How do language and action relate to each other in climate science, narrative and activism? How can we rethink our responses to classical and premodern legacies of environmental thinking to create new understandings for the present? How can we open ourselves to new kinds of environmental literacies that give space to the agency of the other-than-human and more-than-human worlds? How do we ensure that languages have an impact on global discourse, in a context where the privilege of climate speech is still dominated by the elite discourses of the Global North?
This experimental intensive/symposium aims to answer those questions by gathering together contributors from a wide range of different backgrounds, criss-crossing its way through a series of lectures, performances and film screenings that together ask the question: How can we progress towards mutual literacy between the arts, the humanities, the hard sciences, and civic responsibility?

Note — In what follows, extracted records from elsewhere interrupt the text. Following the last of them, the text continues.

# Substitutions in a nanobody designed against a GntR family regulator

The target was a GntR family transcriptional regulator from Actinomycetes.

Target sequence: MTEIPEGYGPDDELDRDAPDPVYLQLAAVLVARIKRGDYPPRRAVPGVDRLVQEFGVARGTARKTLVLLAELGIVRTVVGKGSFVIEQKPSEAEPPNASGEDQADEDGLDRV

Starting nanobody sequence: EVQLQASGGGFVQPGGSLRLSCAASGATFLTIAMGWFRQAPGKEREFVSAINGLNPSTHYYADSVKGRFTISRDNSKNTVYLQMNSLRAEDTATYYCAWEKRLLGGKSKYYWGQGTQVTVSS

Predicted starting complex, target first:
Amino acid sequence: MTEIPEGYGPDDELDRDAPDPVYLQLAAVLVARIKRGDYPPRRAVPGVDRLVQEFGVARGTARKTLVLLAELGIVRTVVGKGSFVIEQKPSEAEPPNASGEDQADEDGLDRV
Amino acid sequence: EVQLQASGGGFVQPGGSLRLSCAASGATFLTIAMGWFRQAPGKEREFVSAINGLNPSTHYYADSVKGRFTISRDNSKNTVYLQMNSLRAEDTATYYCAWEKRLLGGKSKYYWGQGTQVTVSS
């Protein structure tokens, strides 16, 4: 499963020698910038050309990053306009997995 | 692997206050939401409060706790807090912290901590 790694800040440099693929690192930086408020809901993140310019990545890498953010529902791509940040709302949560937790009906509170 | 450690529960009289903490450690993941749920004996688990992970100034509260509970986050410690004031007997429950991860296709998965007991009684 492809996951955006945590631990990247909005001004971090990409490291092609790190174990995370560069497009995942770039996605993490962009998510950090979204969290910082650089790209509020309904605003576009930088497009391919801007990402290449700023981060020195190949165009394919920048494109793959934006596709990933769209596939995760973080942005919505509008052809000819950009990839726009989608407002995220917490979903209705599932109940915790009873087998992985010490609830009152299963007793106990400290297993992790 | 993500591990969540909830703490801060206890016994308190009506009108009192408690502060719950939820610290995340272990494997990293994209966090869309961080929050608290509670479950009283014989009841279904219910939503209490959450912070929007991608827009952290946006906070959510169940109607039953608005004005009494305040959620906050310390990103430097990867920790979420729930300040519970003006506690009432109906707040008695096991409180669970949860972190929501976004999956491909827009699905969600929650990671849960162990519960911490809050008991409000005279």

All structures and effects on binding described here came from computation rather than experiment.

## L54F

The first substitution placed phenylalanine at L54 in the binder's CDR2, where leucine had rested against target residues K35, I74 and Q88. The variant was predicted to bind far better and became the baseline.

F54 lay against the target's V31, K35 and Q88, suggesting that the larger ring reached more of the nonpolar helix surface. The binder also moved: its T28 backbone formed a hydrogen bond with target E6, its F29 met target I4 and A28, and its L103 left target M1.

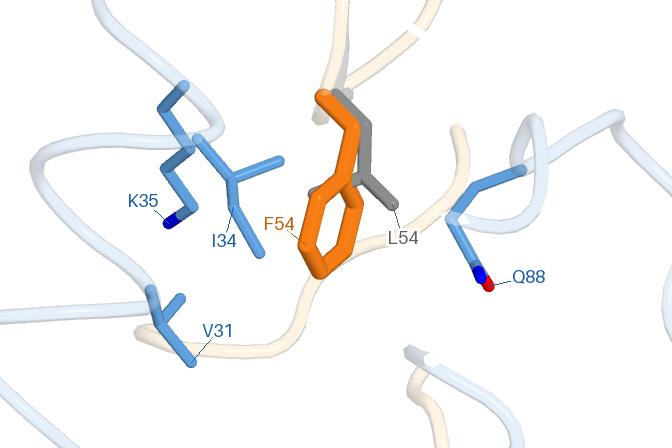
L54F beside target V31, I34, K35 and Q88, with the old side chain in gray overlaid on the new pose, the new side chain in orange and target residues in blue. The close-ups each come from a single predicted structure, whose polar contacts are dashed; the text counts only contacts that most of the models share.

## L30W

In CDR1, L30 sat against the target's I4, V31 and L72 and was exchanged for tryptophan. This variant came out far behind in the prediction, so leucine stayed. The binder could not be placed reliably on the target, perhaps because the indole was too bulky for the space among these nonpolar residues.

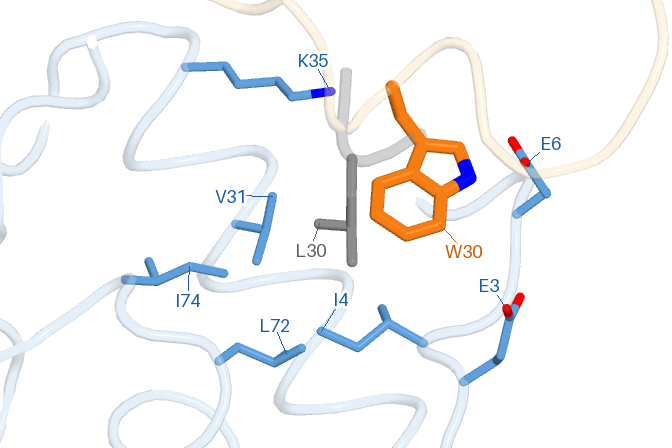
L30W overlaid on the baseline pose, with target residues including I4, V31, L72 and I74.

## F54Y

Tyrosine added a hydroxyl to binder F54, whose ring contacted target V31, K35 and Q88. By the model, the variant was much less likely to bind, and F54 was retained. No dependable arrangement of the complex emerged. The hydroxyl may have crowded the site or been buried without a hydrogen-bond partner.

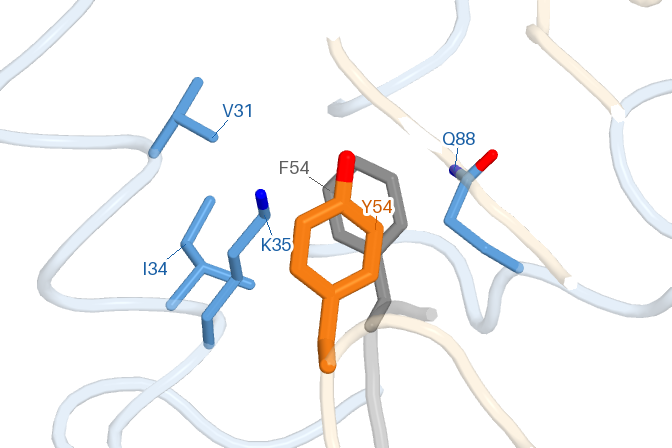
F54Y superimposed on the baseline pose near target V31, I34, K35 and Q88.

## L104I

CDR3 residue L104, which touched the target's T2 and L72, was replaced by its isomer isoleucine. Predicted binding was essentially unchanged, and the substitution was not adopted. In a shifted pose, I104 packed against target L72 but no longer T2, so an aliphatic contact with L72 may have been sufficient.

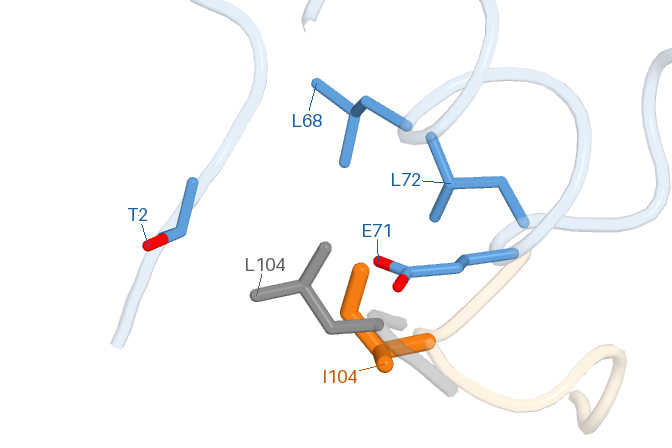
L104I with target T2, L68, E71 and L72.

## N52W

Turbulence, Emergence, and Enchantment, with their unsettling mix of positive and negative connotations, act as guiding metaphors for the week. Turbulent are climate, geo-politics, and living beings. Emergent is metamorphosis. Enchantment is possibility of participating in the creation of just and environmentally thriving futures.
This symposium was organised in partnership with the Centre for Ancient Environmental Studies and Professor Jason König at the University of St Andrews, London-based curator Lucia Pietroiusti, TBA21-Academy and Markus Reymann, and the School of Classics and the College of Arts and Humanities (Environmental Humanities Research Strand) of University College Dublin and Dr. Giacomo Savani. The symposium was made possible by funding from Arts & Business Scotland: Culture & Business Fund.